▶ _Activity_: Pull every line with "antibody" from the data.

:: Material supplied ::

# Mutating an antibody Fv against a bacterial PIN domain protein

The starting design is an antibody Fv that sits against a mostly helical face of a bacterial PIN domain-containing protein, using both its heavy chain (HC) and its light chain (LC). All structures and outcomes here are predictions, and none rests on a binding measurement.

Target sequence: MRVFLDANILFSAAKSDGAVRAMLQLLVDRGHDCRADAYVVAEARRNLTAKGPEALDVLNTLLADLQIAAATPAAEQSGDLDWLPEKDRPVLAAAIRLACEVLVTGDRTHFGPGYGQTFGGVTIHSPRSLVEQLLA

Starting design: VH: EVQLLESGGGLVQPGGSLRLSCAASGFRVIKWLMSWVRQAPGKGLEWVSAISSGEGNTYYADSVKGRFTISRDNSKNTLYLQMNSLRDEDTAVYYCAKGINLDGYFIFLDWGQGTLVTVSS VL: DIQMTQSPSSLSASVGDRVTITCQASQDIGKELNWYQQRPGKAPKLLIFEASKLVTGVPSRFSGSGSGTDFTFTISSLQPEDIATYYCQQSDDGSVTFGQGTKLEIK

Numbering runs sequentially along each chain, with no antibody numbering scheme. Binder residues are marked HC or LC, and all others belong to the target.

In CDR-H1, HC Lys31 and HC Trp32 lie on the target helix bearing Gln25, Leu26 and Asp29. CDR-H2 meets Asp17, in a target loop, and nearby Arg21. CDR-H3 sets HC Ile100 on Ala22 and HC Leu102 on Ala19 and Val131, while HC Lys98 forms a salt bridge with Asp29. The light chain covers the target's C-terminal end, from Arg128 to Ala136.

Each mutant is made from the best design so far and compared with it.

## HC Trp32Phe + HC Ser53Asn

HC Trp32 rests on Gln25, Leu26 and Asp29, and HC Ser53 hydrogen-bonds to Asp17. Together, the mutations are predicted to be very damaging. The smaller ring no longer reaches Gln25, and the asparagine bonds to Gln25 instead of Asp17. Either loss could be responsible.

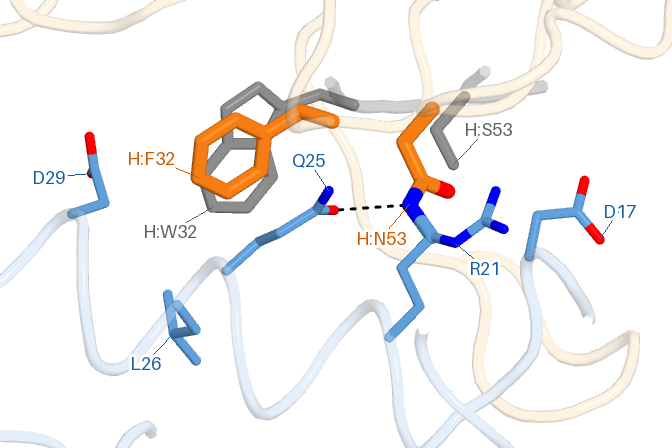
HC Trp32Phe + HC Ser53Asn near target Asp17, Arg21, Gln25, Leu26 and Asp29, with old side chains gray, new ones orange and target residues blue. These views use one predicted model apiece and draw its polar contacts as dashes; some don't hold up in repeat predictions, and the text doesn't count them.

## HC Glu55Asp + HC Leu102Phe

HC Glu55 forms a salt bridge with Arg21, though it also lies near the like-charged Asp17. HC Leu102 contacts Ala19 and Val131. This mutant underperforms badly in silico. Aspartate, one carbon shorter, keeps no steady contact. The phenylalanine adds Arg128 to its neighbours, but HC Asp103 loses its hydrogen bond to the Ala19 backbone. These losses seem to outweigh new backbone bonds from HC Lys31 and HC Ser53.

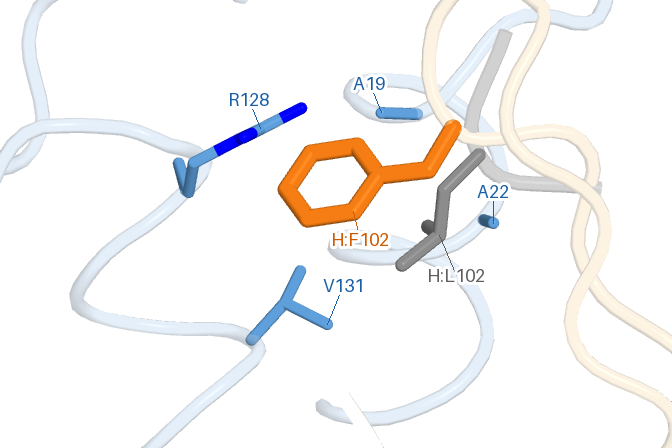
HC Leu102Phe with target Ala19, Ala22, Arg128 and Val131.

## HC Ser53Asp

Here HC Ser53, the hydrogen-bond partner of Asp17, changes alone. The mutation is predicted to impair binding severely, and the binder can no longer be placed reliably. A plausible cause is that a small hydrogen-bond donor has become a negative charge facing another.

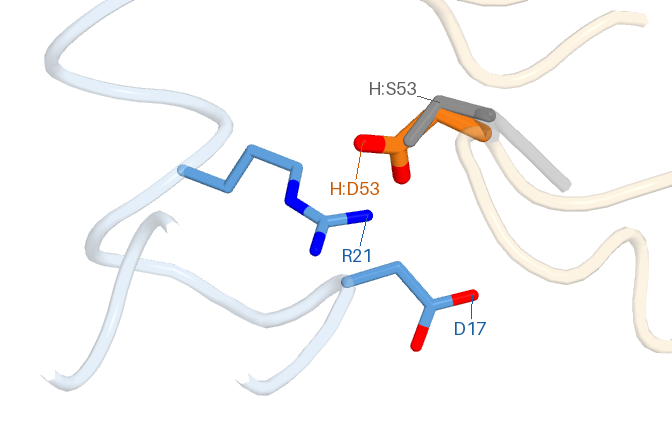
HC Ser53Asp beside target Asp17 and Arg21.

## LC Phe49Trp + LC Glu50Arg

:::

▶ _Finished exercise_:
# Mutating an antibody Fv against a bacterial PIN domain protein
The starting design is an antibody Fv that sits against a mostly helical face of a bacterial PIN domain-containing protein, using both its heavy chain (HC) and its light chain (LC). All structures and outcomes here are predictions, and none rests on a binding measurement.
Numbering runs sequentially along each chain, with no antibody numbering scheme. Binder residues are marked HC or LC, and all others belong to the target.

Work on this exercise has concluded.